Ce jean incarne parfaitement la philosophie de cette collaboration : Levi’s apporte son héritage denim et son savoir-faire industriel, tandis que BODE y ajoute la singularité artisanale qui est sa marque de fabrique. Une étiquette tissée au dos de la poche arrière rend hommage à Checkers, le poney de la créatrice, et s’inspire d’une étiquette trouvée dans les archives de Levi’s. Ce détail discret témoigne de la manière dont BODE conçoit ses collections : chaque pièce a une origine, une raison d’être.

Le reste de la collection confirme l’ampleur du travail accompli. On y trouve un pull intarsia « Blue Jeans and Chaps », un sweat-shirt frappé du slogan « Don’t own a cow », un manteau régimentaire noir rehaussé de tresses dorées, un blazer serti de pierres, un pantalon imprimé peau de vache associé à une veste en shearling aux finitions rayées rouges. Les références fusent dans tous les sens, mais elles restent lisibles, car elles partagent un territoire commun : l’Amérique rurale, ses fêtes, ses tenues de cérémonie et ses objets du quotidien.

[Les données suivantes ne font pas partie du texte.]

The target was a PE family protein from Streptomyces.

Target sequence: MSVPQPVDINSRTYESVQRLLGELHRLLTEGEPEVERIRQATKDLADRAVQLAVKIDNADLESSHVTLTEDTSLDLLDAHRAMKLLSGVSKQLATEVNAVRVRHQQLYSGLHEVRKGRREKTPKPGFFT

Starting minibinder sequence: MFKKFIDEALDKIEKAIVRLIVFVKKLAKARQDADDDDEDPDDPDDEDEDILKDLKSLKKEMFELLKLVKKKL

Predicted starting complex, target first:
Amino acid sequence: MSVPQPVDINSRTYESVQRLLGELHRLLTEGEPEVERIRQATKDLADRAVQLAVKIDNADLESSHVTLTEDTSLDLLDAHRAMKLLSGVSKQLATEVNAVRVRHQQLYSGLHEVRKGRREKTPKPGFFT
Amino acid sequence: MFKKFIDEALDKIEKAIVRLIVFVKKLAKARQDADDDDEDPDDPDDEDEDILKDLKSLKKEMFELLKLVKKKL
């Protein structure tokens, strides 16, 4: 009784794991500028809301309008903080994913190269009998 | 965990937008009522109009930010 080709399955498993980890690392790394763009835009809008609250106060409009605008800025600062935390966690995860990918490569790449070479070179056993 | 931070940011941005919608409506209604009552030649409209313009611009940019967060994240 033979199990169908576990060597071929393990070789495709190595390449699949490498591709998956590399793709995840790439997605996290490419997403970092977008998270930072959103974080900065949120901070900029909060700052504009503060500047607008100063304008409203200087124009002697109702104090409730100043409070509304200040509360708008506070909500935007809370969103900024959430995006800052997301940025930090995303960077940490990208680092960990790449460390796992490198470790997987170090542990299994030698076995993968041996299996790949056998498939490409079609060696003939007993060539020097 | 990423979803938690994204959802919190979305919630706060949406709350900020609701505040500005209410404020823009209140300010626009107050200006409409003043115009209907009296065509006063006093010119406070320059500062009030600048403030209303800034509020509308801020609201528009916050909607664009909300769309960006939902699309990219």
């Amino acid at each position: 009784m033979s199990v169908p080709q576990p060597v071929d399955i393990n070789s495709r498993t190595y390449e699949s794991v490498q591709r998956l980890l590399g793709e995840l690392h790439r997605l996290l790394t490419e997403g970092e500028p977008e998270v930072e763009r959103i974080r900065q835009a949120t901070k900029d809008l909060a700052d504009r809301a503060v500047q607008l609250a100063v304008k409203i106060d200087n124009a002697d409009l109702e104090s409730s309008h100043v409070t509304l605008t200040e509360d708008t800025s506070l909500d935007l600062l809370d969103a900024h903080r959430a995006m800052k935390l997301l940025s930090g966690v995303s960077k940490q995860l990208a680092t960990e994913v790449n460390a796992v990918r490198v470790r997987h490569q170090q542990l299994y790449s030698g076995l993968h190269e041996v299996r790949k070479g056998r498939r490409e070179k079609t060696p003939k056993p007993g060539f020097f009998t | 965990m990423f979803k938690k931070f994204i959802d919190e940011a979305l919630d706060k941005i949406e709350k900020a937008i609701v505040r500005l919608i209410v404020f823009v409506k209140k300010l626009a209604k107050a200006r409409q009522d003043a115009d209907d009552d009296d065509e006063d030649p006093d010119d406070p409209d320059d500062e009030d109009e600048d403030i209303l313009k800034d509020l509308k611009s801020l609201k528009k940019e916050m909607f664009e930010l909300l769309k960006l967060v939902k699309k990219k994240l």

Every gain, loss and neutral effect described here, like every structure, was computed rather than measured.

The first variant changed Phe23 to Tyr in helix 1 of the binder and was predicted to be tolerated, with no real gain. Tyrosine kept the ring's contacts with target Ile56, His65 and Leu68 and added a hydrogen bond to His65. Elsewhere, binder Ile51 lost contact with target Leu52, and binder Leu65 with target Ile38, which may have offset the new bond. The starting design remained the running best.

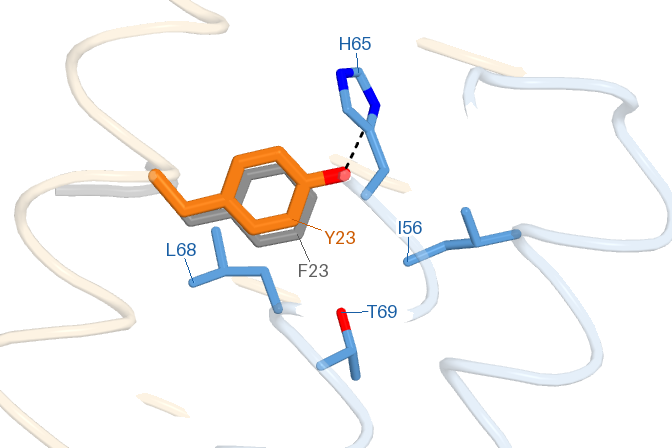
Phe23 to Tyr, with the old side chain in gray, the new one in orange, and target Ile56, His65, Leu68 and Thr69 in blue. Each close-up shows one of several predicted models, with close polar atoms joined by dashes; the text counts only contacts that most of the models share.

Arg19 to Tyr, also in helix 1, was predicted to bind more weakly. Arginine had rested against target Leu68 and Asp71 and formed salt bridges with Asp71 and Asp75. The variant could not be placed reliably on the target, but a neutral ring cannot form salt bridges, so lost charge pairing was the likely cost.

BODE n’est pas la première marque à s’emparer de l’esthétique western. Mais elle est l’une des rares à le faire avec une telle précision documentaire, sans jamais tomber dans la caricature. Fondée en 2016, la marque a été pionnière à plusieurs titres : Emily Adams Bode Aujla est la première femme à avoir défilé lors de la New York Fashion Week dédiée au prêt-à-porter masculin, en 2018. Dix ans plus tard, cette collection automne 2026 montre que l’élan ne s’est pas essoufflé.